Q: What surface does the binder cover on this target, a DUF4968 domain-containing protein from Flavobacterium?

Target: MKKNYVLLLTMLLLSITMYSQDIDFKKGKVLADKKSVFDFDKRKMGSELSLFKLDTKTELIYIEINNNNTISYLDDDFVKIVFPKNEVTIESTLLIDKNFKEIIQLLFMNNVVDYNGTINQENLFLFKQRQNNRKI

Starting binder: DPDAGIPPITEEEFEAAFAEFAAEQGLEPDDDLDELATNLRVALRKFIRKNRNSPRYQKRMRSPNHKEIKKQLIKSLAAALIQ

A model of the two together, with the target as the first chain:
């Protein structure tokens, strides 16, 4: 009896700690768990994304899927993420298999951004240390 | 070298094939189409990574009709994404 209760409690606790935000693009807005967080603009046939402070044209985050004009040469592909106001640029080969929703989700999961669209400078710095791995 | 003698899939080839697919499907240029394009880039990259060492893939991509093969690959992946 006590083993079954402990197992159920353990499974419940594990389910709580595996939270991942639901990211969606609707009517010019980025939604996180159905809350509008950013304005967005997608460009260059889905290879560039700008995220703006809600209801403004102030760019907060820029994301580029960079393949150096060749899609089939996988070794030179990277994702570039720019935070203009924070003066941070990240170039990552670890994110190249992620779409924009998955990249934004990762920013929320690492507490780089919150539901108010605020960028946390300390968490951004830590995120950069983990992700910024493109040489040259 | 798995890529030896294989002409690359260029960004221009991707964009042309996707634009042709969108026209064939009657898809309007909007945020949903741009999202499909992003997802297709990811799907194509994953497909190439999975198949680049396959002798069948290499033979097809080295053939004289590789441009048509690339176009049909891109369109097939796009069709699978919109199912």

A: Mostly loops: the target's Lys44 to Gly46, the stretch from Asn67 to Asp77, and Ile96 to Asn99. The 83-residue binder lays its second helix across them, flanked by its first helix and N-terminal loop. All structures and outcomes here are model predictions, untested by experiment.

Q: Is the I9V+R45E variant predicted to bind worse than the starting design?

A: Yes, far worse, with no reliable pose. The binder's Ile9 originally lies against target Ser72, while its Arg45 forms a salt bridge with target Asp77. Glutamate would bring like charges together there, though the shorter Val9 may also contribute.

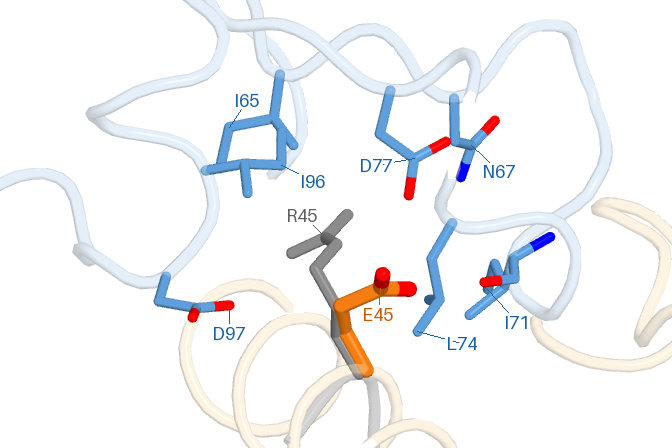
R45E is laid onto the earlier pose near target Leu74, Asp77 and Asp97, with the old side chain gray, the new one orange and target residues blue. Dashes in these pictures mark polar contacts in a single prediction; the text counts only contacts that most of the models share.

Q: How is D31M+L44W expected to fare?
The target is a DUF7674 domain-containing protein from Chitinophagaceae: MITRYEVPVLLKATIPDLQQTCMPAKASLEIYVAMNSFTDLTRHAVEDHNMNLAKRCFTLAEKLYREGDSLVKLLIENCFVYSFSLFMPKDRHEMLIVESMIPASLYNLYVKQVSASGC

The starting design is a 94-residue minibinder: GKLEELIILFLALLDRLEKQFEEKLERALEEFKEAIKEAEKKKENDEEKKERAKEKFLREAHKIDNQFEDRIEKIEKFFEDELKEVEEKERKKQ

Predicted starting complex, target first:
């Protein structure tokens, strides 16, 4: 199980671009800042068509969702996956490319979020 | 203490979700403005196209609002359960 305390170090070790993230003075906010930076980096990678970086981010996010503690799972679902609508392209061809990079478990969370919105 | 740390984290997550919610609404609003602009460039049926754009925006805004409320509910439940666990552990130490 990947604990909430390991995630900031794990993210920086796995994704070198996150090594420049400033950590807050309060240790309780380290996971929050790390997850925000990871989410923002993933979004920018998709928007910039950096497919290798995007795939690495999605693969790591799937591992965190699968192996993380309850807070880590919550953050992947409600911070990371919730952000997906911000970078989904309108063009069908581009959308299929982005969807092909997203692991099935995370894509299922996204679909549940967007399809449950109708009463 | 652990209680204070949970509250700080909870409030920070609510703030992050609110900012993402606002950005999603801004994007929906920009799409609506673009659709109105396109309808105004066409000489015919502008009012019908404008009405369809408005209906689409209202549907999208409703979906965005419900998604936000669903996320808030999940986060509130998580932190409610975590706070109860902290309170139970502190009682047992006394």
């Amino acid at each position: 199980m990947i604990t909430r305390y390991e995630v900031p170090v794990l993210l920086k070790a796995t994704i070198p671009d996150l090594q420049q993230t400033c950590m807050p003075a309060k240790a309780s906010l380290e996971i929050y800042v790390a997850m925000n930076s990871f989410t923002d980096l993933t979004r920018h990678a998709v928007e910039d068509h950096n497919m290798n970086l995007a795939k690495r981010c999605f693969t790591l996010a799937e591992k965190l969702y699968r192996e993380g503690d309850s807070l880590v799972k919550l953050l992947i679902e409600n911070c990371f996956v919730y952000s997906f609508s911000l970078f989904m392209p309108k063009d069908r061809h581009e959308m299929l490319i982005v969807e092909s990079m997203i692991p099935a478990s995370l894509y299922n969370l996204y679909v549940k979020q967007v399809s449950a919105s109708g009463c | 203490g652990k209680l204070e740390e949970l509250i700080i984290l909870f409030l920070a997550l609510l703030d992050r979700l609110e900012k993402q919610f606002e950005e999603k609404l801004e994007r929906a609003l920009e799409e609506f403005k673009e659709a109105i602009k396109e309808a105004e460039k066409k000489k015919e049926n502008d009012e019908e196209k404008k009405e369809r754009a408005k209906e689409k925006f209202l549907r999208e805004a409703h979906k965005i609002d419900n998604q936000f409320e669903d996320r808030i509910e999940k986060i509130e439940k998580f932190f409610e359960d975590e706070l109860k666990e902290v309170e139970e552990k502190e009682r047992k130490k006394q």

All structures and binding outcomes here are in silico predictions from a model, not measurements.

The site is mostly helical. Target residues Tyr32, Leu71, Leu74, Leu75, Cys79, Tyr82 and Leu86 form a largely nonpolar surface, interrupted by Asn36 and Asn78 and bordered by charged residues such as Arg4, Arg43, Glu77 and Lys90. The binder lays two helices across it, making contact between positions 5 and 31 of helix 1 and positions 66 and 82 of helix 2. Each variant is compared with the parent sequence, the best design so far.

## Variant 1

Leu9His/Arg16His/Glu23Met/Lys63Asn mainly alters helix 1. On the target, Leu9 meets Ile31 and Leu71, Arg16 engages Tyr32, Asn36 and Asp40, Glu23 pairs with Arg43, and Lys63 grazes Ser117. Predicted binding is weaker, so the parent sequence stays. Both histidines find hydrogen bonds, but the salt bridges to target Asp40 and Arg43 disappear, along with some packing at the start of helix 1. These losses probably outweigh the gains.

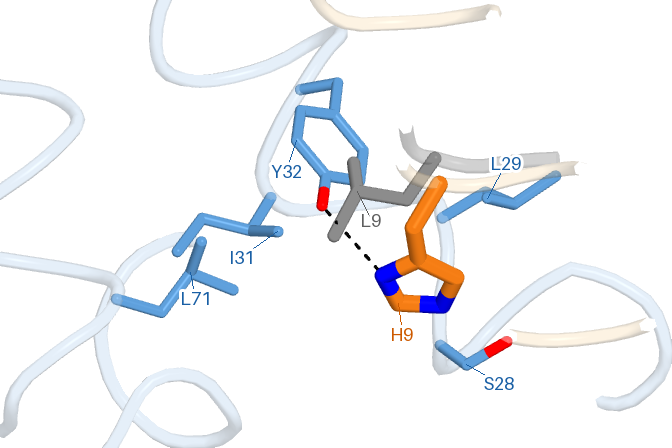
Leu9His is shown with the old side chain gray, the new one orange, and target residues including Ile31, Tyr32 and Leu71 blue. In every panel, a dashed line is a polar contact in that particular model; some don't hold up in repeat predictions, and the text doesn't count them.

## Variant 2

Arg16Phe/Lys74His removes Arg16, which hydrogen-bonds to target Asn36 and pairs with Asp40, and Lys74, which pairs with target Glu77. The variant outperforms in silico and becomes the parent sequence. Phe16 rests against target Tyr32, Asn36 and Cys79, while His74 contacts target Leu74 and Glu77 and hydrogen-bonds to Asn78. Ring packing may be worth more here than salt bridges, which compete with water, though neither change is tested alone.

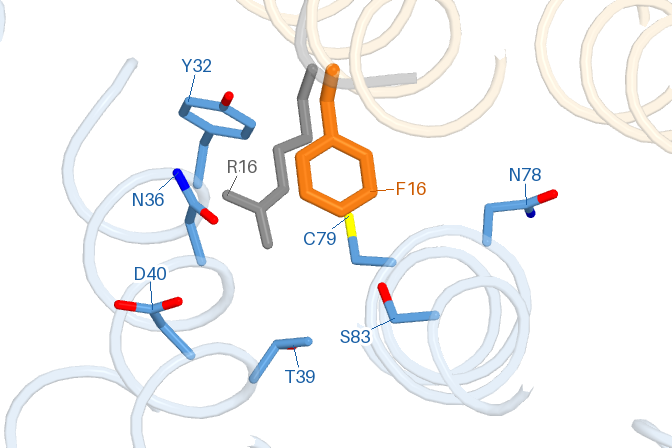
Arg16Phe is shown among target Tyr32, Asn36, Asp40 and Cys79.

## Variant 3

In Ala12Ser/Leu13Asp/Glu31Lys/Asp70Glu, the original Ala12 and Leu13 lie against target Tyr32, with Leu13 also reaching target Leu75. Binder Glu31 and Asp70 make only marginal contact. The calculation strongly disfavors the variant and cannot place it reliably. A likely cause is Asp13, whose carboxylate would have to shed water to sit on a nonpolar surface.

-- -- --

> _WHAT THE TASK REQUIRES_: Search the listing above for "containing" and copy every line that holds it.

> _COMPLETED EXERCISE_:
Q: What surface does the binder cover on this target, a DUF4968 domain-containing protein from Flavobacterium?
The target is a DUF7674 domain-containing protein from Chitinophagaceae: MITRYEVPVLLKATIPDLQQTCMPAKASLEIYVAMNSFTDLTRHAVEDHNMNLAKRCFTLAEKLYREGDSLVKLLIENCFVYSFSLFMPKDRHEMLIVESMIPASLYNLYVKQVSASGC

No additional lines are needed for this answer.